The All-In Podcast
Four CEOs on the Future of AI: CoreWeave, Perplexity, Mistral, and IREN

Episode Summary
AI-generated · Mar 2026AI-generated summary — may contain inaccuracies. Not a substitute for the full episode or professional advice.
The episode features an interview with Michael Intrater, CEO of CoreWeave, conducted at Nvidia's annual GTC conference. Intrater detailed CoreWeave's unique journey, originating from an algorithmic hedge fund in 2017 that pivoted from crypto mining (specifically Ethereum, not Bitcoin) to building out GPU compute infrastructure. Initially, their focus expanded from crypto to CGI rendering, then to batch computing for medical research. A significant turning point was donating A100 GPUs to the open-source Luther AI project, which served as "tuition" for learning to run large-scale parallelized computing for neural networks.
CoreWeave then shifted to scaling for larger, more sophisticated clients, positioning itself as an infrastructure provider "above the Nvidia GPUs but below the models." They became a key partner for major AI entities, including Inflection as their first large commercial language model client, and later OpenAI, providing the supercomputers necessary for training and, increasingly, inference. Intrater highlighted inference as the monetization phase of AI investment, noting a massive increase in inference compute driven through their infrastructure as models move from research to productization.

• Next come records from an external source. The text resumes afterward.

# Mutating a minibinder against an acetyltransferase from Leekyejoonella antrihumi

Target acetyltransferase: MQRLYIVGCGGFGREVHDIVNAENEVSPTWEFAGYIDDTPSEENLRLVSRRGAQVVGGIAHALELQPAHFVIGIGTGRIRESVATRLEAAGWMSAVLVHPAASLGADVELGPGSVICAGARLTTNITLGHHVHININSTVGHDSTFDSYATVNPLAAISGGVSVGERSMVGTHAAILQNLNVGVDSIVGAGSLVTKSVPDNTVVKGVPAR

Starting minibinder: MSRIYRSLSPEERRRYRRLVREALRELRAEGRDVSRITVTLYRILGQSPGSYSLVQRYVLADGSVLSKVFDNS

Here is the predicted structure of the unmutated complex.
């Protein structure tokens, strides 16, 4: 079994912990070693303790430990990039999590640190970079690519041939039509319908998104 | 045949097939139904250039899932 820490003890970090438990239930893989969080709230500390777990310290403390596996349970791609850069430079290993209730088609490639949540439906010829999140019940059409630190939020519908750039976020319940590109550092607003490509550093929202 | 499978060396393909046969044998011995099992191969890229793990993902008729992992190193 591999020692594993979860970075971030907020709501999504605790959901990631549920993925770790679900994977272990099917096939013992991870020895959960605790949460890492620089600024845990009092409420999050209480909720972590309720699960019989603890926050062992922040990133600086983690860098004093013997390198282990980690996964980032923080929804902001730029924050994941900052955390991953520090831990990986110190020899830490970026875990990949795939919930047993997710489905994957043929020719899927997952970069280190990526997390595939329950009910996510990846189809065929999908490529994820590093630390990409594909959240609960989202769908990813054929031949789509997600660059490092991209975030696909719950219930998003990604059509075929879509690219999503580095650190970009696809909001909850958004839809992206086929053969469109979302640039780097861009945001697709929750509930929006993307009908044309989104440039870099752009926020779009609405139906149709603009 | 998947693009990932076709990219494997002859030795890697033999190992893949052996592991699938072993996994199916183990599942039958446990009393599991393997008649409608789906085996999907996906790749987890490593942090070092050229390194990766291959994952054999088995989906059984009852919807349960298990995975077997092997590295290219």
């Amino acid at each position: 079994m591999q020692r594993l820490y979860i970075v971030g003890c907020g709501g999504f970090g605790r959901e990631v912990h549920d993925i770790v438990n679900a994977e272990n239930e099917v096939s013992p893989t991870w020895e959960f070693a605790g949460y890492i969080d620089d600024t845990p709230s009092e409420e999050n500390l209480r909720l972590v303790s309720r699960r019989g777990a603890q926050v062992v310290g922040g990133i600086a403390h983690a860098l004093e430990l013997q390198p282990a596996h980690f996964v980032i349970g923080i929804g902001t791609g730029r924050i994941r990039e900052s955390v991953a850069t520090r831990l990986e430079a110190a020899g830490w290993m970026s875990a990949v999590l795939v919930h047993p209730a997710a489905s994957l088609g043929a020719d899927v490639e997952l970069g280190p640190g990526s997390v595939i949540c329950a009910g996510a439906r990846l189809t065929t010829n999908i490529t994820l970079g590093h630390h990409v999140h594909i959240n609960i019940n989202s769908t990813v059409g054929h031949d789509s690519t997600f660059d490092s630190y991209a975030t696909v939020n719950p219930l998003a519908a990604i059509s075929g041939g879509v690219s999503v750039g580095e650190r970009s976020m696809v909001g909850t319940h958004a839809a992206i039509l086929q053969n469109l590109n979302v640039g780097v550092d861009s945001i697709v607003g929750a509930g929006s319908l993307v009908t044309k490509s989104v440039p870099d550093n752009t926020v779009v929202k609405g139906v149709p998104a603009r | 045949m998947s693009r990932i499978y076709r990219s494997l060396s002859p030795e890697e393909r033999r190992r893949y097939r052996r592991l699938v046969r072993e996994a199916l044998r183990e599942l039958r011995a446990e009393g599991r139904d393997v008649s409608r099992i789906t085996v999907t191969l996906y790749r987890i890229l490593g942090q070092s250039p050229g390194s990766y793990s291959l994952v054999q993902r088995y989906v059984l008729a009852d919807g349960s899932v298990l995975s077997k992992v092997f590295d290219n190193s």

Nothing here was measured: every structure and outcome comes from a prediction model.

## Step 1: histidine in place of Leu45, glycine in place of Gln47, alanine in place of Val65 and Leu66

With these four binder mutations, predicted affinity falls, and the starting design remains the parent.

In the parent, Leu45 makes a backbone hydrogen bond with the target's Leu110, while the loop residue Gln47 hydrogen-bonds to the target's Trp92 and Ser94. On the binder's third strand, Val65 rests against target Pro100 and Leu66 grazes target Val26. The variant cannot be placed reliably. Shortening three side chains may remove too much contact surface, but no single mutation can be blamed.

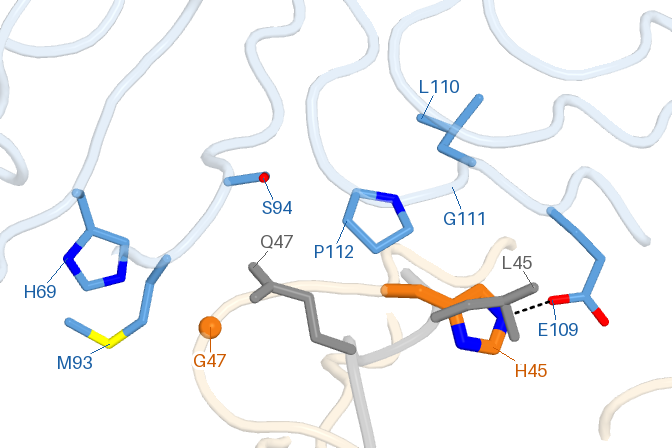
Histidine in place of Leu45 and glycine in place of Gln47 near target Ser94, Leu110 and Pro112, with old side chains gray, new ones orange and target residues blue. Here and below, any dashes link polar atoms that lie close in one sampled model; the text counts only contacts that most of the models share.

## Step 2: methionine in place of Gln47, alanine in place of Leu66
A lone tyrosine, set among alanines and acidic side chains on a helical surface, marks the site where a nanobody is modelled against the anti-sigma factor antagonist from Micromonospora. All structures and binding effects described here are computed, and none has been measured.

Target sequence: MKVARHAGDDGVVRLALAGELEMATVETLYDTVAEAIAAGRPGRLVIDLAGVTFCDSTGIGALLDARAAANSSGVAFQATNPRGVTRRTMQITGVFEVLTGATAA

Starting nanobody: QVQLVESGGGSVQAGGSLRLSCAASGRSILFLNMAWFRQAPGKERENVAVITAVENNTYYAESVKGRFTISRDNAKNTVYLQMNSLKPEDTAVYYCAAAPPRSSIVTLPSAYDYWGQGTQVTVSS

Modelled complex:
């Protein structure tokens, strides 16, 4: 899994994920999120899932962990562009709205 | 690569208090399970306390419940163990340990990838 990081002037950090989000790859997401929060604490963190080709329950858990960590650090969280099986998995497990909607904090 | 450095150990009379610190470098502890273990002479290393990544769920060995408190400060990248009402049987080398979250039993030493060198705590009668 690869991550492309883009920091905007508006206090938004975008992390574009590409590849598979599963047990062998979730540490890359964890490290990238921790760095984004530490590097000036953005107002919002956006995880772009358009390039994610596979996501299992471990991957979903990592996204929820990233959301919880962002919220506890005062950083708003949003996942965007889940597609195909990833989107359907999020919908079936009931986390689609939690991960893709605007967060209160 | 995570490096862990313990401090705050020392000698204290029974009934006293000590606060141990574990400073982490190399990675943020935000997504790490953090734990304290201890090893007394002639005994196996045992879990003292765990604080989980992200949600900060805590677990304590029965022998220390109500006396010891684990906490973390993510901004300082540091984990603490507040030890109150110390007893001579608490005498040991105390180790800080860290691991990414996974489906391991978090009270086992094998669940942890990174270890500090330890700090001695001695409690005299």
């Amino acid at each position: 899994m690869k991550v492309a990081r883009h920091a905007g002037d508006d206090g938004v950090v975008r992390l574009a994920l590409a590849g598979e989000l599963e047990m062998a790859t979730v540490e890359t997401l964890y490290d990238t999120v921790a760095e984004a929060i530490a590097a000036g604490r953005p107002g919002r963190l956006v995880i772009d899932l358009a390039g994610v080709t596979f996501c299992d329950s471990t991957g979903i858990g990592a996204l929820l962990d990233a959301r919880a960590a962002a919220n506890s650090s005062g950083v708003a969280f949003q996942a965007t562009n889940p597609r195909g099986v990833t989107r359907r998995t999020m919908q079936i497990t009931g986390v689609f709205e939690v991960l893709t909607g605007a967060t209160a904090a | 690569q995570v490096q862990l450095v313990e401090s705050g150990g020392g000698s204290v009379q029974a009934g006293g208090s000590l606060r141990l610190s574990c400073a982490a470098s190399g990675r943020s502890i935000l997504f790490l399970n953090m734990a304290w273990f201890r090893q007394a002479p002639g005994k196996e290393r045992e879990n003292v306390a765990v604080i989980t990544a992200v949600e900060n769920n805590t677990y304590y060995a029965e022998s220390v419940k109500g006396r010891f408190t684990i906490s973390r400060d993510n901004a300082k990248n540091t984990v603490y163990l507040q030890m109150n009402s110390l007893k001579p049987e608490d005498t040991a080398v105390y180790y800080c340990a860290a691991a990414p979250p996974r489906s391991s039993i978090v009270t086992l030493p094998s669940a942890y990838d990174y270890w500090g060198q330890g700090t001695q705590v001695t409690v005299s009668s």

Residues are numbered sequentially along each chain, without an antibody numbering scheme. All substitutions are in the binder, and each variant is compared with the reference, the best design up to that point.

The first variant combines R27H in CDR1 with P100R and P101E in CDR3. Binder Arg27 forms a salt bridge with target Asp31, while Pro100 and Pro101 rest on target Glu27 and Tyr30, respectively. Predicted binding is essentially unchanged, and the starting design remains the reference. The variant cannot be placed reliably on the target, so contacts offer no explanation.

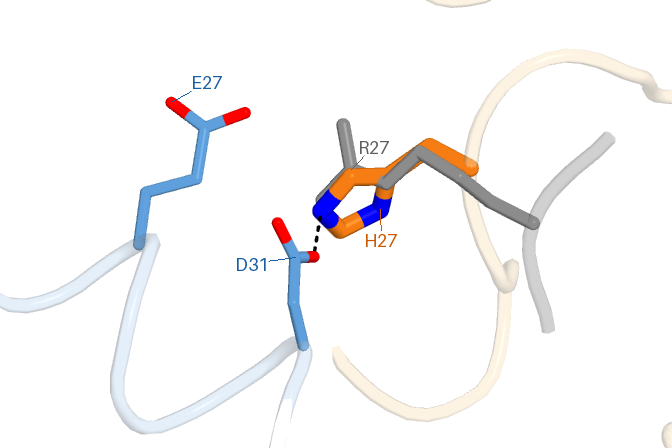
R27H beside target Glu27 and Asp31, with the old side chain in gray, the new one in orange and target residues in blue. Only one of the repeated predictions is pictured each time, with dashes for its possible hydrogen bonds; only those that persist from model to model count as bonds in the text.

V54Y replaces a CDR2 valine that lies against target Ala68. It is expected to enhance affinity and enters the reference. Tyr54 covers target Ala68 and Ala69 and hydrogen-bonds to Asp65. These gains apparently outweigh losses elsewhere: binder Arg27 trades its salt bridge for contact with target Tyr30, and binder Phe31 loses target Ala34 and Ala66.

Intrater also addressed the debate around GPU depreciation, firmly rejecting the notion that hardware becomes obsolete in 16-18 months. He stated CoreWeave's average client contract is 5 years, and they use a 6-year depreciation schedule, arguing that older GPUs like the A100 continue to appreciate in value and find new use cases, comparing it to the sustained demand for older iPhone models in developing markets. He described CoreWeave's innovative "box" financing mechanism, which allows them to raise capital by collateralizing client contracts, GPU purchases, and data center agreements, enabling them to secure $35 billion in 18 months and reduce their cost of capital by 600 basis points. The demand for GPU compute, according to Intrater, remains "relentless" and outstrips global supply, reinforcing their strategy of long-term contracts with financially robust partners.
👤 Who Should Listen
- Tech Professionals
- Early Adopters
- Software Engineers
🔑 Key Takeaways
- 1.CoreWeave originated from an algorithmic hedge fund in 2017, leveraging their risk management skills to navigate early crypto winters before pivoting to diverse GPU compute applications.
- 2.The company's evolution from crypto mining to CGI rendering, then medical research, and eventually neural networks demonstrates a strategic progression up the complexity stack for GPU utilization.
- 3.CoreWeave plays a crucial role in bringing Nvidia's bleeding-edge GPU architectures, such as H100s and GB200s, to commercial production at scale, serving major AI companies.
- 4.Michael Intrater dismisses the debate about rapid GPU obsolescence, explaining that CoreWeave's clients sign 5-year contracts, they use a 6-year depreciation schedule, and older GPUs find new, valuable use cases.
- 5.CoreWeave pioneered an innovative "box" financing model, creating separate entities for each client contract, GPU purchase, and data center agreement, enabling them to raise $35 billion in 18 months and significantly reduce their cost of capital.
- 6.The demand for GPU compute capacity is described as "relentless" and overwhelming global supply, necessitating CoreWeave's focus on long-term contracts with large, stable counterparties to manage risk.
- 7.Nvidia fulfills GPU orders chronologically rather than playing favorites, despite intense demand from major companies and sovereign entities.
💬 Notable Quotes
“We kind of live above the Nvidia GPUs but below the models.”
“Any commentary by anyone either inside or outside of the industry that this stuff becomes obsolete in 16 months or whatever nonsense they're spewing, it's it doesn't it doesn't in any way match up with the facts on the ground. The facts on the ground is they're buying it for 5 years.”
“The depth of the demand for the service we provide has been relentless and overwhelms the global capacity of the world to deliver enough compute to enable all of the demand for artificial intelligence to be sated.”